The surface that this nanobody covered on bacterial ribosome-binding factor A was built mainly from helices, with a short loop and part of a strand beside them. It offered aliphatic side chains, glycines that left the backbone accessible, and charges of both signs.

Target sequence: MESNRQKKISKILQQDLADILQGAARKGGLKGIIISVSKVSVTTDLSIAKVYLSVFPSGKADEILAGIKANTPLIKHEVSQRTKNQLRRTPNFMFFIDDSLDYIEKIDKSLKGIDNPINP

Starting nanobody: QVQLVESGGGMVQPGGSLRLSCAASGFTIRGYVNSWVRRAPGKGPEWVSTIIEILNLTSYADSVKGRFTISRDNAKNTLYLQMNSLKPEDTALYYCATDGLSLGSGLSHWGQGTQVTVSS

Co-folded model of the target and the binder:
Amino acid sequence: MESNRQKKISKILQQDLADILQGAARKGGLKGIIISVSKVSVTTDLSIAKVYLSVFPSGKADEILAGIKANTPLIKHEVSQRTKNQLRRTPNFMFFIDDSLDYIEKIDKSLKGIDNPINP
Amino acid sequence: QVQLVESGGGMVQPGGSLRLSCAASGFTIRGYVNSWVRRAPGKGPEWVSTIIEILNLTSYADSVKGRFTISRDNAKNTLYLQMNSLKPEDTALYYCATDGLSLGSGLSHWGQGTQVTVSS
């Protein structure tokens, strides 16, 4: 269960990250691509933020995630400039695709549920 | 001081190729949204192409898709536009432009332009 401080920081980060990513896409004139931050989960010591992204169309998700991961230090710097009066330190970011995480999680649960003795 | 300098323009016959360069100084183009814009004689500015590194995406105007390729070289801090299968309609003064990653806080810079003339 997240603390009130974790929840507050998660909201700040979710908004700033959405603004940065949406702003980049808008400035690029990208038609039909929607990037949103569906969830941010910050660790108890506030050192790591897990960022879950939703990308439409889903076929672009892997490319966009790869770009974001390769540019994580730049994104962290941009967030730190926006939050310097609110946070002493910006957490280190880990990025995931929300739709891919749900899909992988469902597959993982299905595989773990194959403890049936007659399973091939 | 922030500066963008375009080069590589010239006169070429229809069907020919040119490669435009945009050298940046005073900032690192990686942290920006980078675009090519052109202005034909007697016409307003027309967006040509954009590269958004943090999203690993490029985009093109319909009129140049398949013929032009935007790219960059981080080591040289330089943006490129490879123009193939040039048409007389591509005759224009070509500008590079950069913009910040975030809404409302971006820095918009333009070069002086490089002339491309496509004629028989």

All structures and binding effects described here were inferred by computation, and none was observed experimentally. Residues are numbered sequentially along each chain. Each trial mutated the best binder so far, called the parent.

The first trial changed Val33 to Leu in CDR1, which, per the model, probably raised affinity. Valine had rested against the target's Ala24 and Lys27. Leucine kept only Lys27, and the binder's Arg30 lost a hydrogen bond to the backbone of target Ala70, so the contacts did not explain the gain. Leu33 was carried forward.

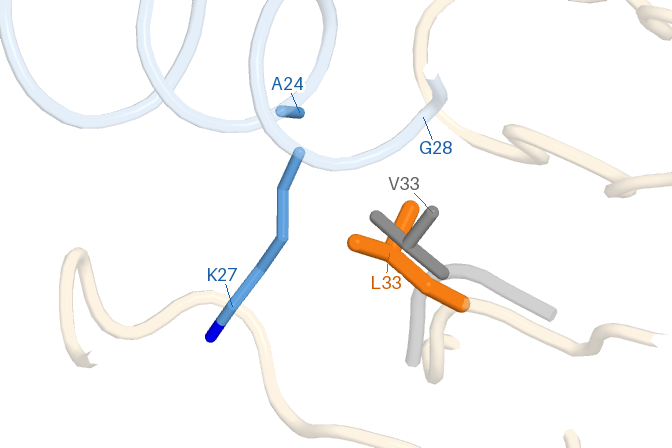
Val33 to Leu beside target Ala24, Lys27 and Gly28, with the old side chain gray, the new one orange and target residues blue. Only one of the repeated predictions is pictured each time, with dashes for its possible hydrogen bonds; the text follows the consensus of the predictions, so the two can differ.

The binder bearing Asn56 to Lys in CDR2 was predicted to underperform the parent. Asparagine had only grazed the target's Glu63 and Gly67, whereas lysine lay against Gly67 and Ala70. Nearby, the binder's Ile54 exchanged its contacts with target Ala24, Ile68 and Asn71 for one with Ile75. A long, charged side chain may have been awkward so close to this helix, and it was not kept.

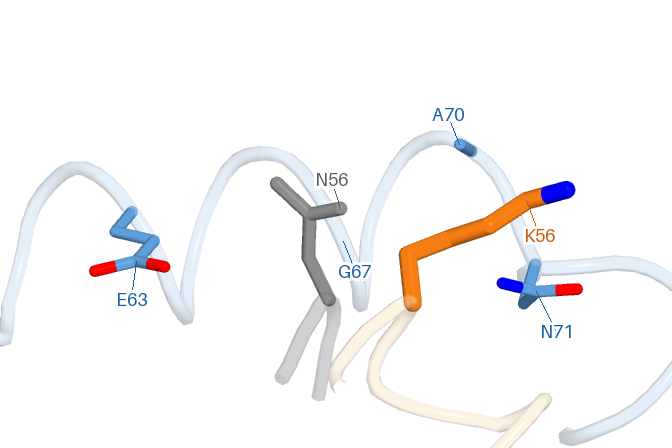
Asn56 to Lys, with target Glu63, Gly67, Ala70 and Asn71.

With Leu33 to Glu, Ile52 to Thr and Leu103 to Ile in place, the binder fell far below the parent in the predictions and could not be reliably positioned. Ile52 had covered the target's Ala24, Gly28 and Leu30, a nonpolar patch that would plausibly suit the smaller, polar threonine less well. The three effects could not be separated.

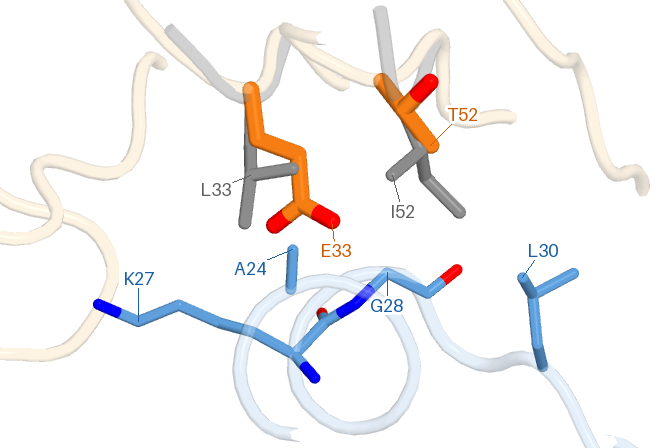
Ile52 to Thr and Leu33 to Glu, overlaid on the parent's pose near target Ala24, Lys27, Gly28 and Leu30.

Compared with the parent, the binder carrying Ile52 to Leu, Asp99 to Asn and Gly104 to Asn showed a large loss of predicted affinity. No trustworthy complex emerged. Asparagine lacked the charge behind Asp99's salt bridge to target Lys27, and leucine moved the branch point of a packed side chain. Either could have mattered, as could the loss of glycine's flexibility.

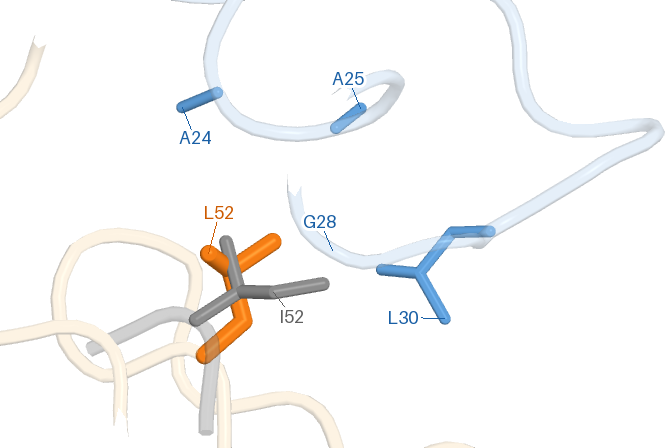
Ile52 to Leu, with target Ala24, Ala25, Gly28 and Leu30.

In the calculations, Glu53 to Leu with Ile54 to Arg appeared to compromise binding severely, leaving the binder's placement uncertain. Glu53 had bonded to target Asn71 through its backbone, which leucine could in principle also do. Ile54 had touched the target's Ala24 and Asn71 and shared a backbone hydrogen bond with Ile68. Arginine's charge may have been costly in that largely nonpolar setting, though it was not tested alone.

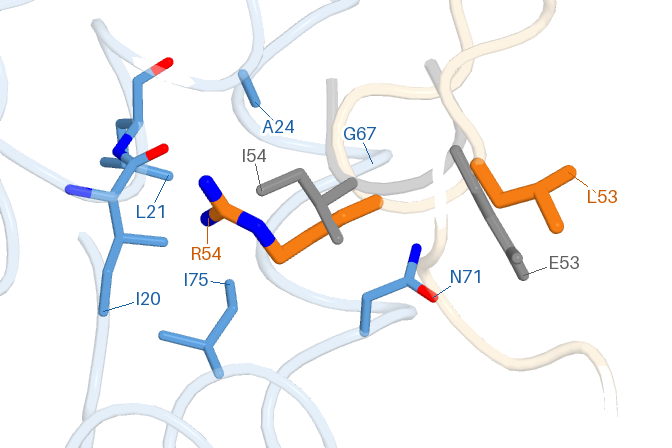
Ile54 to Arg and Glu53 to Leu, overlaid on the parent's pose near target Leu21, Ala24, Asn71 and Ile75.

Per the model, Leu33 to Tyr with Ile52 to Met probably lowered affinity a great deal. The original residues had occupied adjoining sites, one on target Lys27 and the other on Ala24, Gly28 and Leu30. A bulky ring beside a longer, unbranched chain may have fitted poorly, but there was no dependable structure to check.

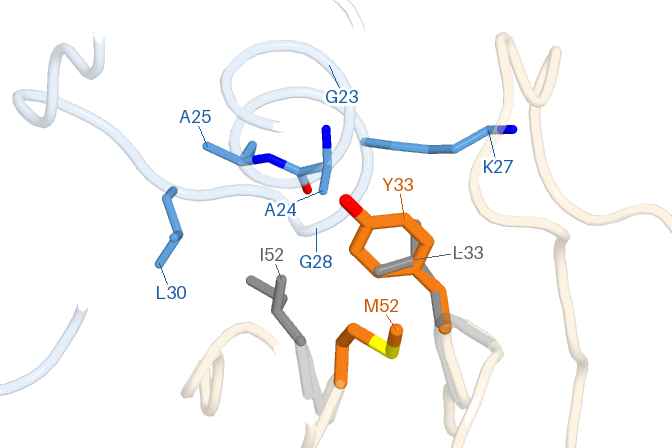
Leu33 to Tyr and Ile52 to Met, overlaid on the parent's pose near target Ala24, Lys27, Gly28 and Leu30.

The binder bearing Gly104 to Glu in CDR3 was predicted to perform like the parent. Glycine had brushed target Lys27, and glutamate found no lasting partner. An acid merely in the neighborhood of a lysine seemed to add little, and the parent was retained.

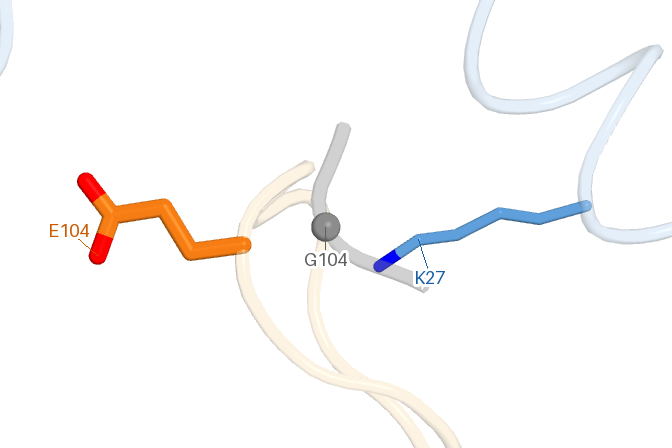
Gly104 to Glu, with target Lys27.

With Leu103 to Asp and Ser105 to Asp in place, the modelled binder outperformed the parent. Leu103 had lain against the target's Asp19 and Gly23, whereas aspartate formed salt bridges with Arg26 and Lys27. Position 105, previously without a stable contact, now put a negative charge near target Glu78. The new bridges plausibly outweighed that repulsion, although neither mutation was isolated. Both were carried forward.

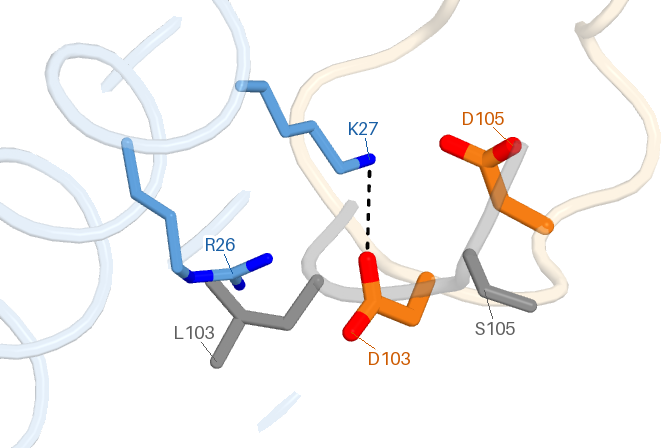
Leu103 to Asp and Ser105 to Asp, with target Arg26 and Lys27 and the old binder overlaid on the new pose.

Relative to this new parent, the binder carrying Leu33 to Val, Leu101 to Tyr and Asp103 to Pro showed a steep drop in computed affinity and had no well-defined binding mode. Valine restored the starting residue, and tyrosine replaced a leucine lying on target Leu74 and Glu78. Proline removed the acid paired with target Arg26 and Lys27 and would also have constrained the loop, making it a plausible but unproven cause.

◇ ◇ ◇ ◇

→ **ACTIVITY**: Write only the number of lines in the data where the string "pose" can be found.

→ **YOUR SOLUTION**: 4